Below are records; copy every line among them that contains the word "against".

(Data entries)
========================================

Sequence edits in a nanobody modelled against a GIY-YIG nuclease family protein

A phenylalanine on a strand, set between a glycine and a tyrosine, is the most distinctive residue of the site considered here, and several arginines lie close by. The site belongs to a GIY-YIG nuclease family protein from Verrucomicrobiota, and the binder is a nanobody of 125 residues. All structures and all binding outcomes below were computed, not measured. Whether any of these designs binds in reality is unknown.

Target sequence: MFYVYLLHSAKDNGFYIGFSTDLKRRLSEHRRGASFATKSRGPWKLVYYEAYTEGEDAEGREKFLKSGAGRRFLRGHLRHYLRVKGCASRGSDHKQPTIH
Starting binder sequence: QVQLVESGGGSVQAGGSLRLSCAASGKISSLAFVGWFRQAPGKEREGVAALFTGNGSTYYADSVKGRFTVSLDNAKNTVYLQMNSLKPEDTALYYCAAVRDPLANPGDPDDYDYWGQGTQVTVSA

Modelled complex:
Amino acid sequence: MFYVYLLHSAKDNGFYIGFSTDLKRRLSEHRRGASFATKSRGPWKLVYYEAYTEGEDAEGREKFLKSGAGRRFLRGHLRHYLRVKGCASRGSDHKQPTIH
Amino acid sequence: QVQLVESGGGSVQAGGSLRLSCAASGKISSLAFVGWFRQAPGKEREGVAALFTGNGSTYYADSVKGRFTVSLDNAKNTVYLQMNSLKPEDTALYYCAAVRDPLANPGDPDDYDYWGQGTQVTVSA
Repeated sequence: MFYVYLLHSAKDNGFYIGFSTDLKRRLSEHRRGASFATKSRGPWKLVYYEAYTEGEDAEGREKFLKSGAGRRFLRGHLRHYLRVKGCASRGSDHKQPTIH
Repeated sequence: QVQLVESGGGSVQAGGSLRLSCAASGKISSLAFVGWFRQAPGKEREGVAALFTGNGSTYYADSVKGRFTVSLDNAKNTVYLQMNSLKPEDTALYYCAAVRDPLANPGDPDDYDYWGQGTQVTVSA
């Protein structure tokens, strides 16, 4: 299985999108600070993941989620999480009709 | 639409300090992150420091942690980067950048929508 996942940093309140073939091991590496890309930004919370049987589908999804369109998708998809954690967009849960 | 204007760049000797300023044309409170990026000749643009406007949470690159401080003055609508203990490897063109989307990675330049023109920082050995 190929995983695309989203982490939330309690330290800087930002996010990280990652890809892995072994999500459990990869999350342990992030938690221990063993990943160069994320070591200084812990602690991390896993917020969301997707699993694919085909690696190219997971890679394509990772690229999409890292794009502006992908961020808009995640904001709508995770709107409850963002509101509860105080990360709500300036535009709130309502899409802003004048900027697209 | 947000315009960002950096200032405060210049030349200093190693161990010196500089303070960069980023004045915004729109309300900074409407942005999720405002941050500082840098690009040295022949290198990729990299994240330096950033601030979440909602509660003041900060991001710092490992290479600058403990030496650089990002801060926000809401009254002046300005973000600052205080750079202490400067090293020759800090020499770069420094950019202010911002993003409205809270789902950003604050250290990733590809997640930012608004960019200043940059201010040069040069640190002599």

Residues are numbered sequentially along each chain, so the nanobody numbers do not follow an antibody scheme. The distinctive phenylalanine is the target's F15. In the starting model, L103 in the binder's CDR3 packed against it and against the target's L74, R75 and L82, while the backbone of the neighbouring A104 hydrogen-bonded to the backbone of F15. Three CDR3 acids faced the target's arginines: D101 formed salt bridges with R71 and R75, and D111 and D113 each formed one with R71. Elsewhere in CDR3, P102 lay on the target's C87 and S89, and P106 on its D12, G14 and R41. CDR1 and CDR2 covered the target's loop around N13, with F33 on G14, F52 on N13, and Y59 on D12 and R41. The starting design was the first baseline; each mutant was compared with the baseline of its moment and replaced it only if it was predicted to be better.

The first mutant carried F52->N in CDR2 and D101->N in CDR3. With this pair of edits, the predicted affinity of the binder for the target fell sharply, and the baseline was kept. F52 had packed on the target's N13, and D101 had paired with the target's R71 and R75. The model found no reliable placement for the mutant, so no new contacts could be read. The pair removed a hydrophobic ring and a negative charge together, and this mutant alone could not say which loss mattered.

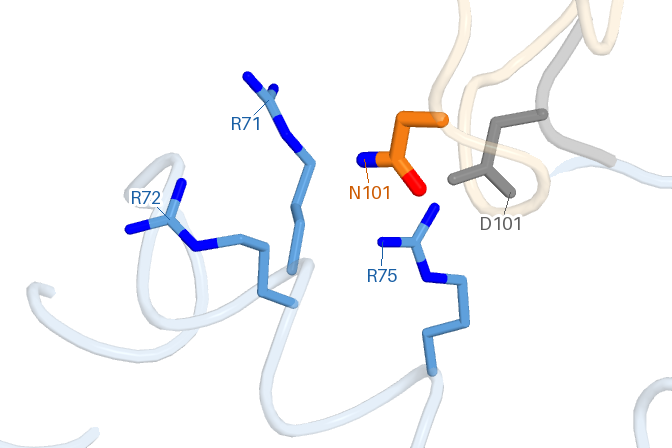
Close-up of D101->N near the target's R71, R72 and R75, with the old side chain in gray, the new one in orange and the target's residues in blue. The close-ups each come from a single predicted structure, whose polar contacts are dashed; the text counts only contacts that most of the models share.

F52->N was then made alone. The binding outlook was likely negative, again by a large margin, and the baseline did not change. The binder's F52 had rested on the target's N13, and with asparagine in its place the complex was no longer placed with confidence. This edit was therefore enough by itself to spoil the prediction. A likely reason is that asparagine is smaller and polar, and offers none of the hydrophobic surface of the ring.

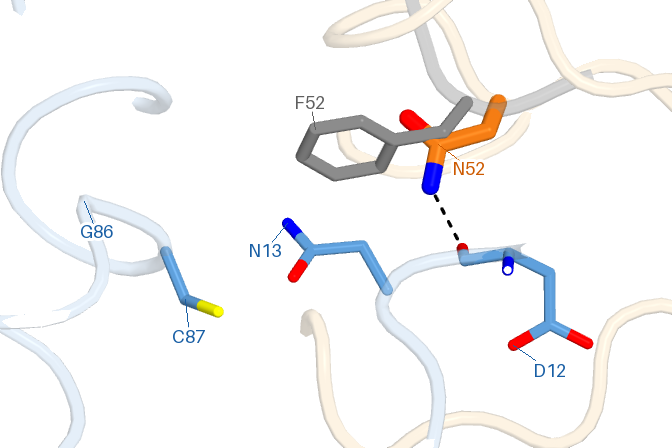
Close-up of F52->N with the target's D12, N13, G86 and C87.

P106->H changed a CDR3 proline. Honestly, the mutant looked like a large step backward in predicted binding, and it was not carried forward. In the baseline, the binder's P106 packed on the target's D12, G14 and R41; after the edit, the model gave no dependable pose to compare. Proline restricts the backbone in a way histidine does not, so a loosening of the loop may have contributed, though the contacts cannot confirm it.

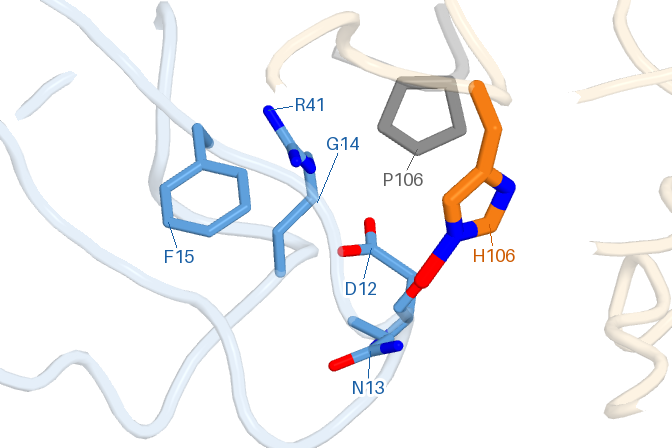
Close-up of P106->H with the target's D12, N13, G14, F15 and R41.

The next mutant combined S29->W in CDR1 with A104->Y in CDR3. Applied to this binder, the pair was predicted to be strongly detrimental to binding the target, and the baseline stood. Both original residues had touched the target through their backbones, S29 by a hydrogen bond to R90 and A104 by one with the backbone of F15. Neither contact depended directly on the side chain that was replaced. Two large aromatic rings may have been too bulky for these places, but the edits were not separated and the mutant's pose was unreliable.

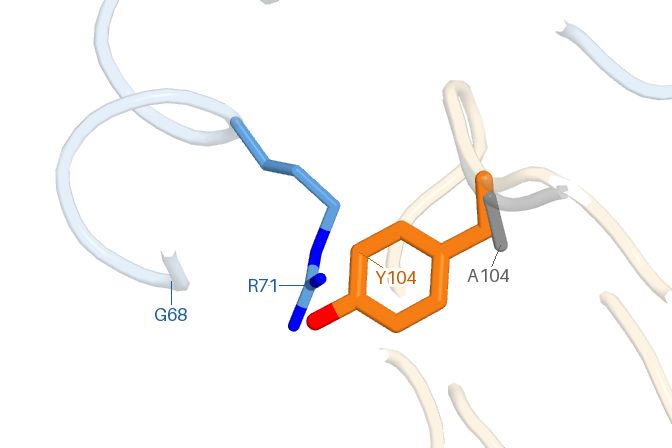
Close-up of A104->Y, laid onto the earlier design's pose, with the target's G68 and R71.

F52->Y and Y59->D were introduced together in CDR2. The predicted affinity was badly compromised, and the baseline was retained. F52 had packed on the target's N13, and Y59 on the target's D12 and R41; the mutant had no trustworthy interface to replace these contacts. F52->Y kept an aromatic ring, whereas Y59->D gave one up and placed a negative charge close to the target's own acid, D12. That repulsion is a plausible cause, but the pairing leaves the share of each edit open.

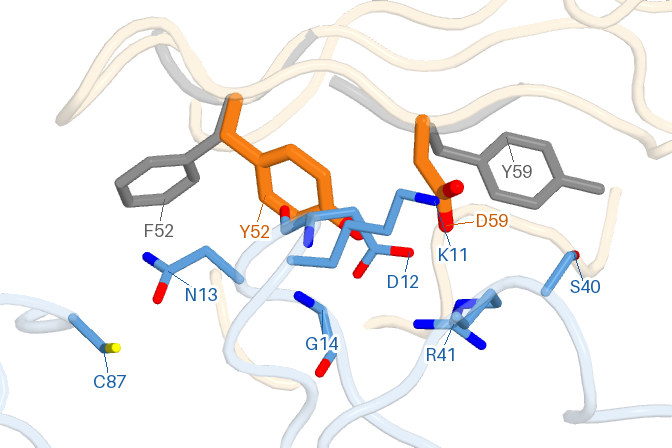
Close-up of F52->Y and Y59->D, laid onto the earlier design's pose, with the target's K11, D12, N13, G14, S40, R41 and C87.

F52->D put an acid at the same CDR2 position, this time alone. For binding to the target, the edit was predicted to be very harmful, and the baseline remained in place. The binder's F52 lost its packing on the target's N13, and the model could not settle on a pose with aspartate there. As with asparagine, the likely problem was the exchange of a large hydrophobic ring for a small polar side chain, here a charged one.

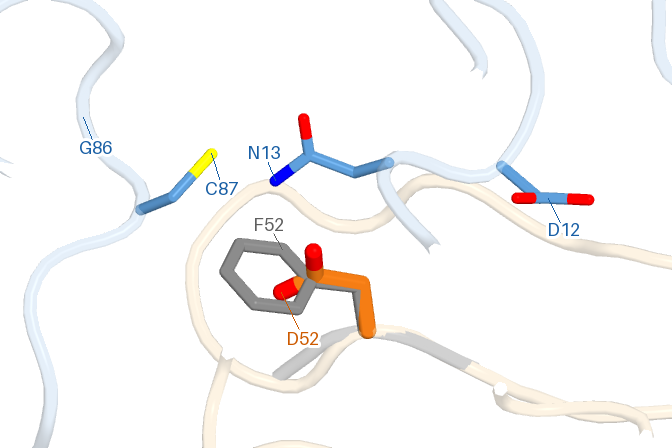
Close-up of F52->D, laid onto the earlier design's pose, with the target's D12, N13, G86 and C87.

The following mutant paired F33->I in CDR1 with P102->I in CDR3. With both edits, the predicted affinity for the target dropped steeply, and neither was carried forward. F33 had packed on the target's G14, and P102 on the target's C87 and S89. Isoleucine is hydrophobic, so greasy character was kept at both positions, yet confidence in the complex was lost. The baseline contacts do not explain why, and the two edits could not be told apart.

========================================

__Response for this exercise__:
Sequence edits in a nanobody modelled against a GIY-YIG nuclease family protein
Residues are numbered sequentially along each chain, so the nanobody numbers do not follow an antibody scheme. The distinctive phenylalanine is the target's F15. In the starting model, L103 in the binder's CDR3 packed against it and against the target's L74, R75 and L82, while the backbone of the neighbouring A104 hydrogen-bonded to the backbone of F15. Three CDR3 acids faced the target's arginines: D101 formed salt bridges with R71 and R75, and D111 and D113 each formed one with R71. Elsewhere in CDR3, P102 lay on the target's C87 and S89, and P106 on its D12, G14 and R41. CDR1 and CDR2 covered the target's loop around N13, with F33 on G14, F52 on N13, and Y59 on D12 and R41. The starting design was the first baseline; each mutant was compared with the baseline of its moment and replaced it only if it was predicted to be better.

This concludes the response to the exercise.